The information, which regulators did not disclose to Parliament or Congress, is substantiated and supported by the published data on Euribor submissions during that time.
The data reveals that following a coordinated interest rate reduction by six central banks on October 8, 2008, there were significant decreases in French banks’ estimates of borrowing costs for euros. These movements could only be explained by national-level coordination.
While the majority of the other 40 banks monitored maintained their rates, the substantial shifts in Euribor submissions could not be attributed to market factors alone.
Notable changes occurred over a span of three working days:
- BNP Paribas reduced its Euribor rates by 0.4% in a single day, surpassing the 0.35% decrease witnessed after the September 11, 2001 terrorist attacks. Typically, daily Euribor movements are less than 0.1%.
- Credit Agricole, Societe Generale, Credit Industriel et Commercial, and HSBC’s French division all experienced significant drops in their Euribor estimates for borrowing euros over three months.
- Intesa Sanpaolo, an Italian bank, demonstrated unusual and consecutive daily reductions of 0.1% over three days.
On October 11-12, 2008, UK Prime Minister Gordon Brown attended an emergency summit in Paris with European leaders, including then European Central Bank president Jean-Claude Trichet. The participants issued statements emphasizing the necessity for “coordinated” actions to address the crisis.
Following the summit, Banca Monte dei Paschi di Siena and Spanish banks also recorded remarkable decreases in their rates.
During the investigation in November 2010, Peter Johnson informed regulators about JPMorgan Chase’s below-market offer in the dollar Libor market in New York in late October 2008. The US regulator confirmed that it had seen data indicating that JPMorgan Chase had offered to lend at a rate of 4.68%, while providing a much lower Libor estimate of borrowing costs at 3.25%.
According to Mr. Johnson, he believed that the offer to lend at a rate significantly below the market, especially during the crisis when other lenders were reluctant to provide cash, was influenced by the Federal Reserve Bank of New York.
“Were there rumours surrounding Chase at that time?” asked Anne Termine, an investigator for US regulator the Commodity Future Trading Commission.
“Yes,” Mr Johnson replied.
“What were they?”
“That the Fed had asked it to lend money into the market.”
However, it appears that the US authorities did not investigate the rumored intervention of the US central bank in their final notices regarding Barclays. Peter Johnson was not further questioned, and the Department of Justice’s final notices, which imposed fines on banks for Libor manipulation, made no mention of any intervention by a US central bank.
Despite the evidence, none of this information was publicly disclosed in press releases or official statements issued by regulators during the prosecution of 37 traders and the imposition of fines totaling $8.8 billion for manipulating Libor and Euribor. Jurors were unaware of this evidence during the trials.

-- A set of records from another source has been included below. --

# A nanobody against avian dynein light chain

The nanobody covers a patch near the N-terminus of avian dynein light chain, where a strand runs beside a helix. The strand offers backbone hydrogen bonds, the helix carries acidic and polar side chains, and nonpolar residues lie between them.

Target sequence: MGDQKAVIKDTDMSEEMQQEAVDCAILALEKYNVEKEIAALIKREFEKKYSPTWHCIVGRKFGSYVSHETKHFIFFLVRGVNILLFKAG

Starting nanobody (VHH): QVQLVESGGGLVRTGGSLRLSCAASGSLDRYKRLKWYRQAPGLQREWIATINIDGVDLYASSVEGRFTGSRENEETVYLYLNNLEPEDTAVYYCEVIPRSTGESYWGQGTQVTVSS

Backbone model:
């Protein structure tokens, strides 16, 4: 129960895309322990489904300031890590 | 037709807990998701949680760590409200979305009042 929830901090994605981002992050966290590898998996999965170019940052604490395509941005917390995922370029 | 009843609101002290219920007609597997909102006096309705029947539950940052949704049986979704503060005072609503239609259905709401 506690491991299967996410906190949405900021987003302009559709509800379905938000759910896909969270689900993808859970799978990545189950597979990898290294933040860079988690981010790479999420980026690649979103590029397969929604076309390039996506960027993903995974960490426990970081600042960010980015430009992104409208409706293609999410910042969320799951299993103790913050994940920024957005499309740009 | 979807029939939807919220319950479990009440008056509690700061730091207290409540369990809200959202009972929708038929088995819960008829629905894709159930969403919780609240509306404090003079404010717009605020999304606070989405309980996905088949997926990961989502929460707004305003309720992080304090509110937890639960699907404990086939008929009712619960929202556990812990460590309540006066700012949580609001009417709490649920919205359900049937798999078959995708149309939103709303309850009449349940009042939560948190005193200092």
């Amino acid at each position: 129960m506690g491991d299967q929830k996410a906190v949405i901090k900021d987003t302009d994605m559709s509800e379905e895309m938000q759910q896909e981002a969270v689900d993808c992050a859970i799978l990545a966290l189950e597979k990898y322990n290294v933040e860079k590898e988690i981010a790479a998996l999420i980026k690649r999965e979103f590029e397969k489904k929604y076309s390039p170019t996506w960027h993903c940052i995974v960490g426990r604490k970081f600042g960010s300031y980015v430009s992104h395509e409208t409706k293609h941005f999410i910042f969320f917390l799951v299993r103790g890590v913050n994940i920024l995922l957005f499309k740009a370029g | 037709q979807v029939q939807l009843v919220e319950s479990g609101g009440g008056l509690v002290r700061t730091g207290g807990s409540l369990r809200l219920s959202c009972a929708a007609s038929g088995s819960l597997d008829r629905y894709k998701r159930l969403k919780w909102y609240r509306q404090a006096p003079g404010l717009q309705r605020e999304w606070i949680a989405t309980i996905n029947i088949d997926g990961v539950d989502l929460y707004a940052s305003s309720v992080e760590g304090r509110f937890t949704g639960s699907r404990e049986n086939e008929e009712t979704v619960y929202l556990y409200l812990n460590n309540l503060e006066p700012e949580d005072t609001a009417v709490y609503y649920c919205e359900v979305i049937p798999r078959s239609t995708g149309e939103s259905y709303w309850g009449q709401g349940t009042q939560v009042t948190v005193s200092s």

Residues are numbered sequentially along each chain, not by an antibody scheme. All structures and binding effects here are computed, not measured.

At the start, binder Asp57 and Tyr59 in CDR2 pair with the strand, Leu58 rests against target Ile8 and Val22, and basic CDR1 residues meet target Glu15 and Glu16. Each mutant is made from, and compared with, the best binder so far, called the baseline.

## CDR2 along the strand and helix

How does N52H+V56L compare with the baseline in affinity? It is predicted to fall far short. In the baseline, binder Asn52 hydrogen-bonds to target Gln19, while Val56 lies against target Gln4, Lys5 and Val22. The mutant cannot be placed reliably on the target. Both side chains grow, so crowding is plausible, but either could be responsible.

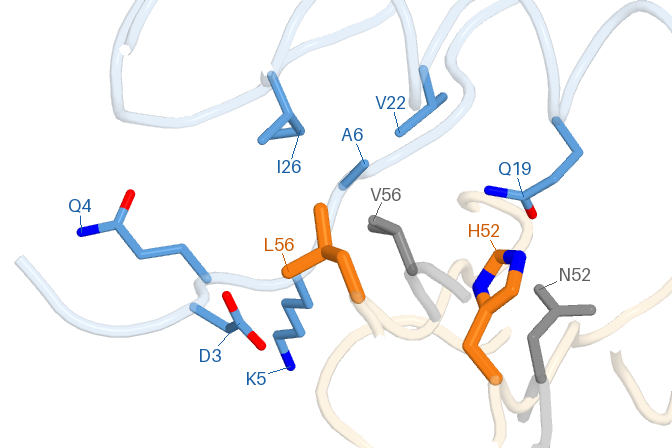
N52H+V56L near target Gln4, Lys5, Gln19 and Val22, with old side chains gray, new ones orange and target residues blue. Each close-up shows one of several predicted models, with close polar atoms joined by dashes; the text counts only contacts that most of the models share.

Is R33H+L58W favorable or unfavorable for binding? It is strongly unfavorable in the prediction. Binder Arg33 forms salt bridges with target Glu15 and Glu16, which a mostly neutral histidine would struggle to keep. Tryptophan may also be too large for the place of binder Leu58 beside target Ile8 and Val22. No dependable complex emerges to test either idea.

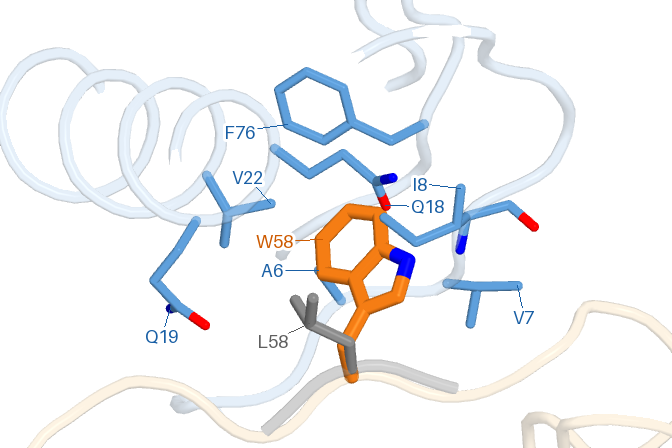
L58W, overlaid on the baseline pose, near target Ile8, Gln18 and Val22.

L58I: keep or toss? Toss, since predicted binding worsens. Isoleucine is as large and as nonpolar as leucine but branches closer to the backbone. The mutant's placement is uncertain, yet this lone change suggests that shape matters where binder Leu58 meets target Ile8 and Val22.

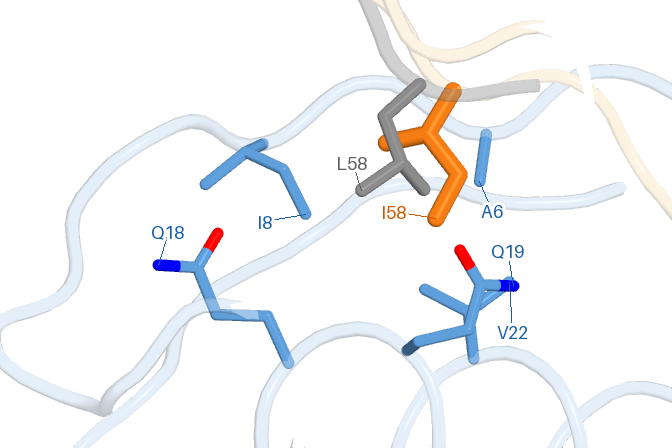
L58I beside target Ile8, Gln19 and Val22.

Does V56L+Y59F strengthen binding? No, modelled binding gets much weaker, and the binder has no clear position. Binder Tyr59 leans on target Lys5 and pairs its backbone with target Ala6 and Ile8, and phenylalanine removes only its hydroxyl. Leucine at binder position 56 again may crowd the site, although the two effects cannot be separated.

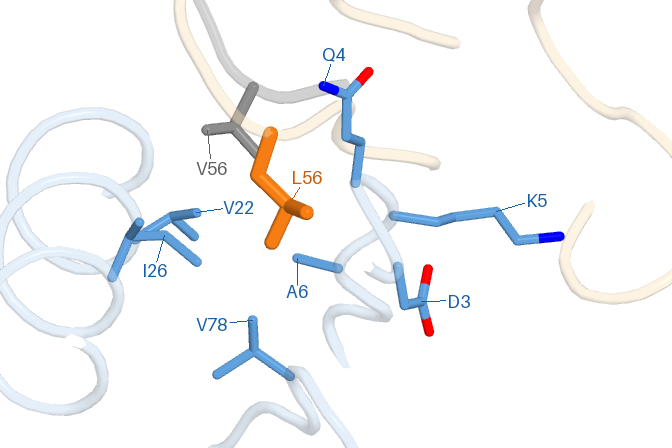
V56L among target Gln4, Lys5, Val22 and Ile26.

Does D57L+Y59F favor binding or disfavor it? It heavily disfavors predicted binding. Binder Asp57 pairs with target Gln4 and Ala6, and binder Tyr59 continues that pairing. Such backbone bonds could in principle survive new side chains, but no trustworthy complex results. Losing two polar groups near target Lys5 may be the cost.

The Treasury stated that it did not attempt to influence individual bank Libor submissions.
The Financial Conduct Authority (FCA) informed the BBC that it fulfilled its obligations regarding disclosure.
The Bank of England has previously referred to these allegations as “unsubstantiated.”
The Federal Bureau of Investigation (FBI) and the Commodity Futures Trading Commission (CFTC) declined to provide a comment.
The European Central Bank (ECB) has strongly refuted the assertions, stating that they misrepresent the role of a central bank in implementing monetary policy. While not providing specific details, the ECB emphasized that it has consistently acted in accordance with its mandate and in full compliance with the relevant laws.
Italian bank Intesa Sanpaolo asserted that it has always acted independently and in complete adherence to the rules governing rate-setting.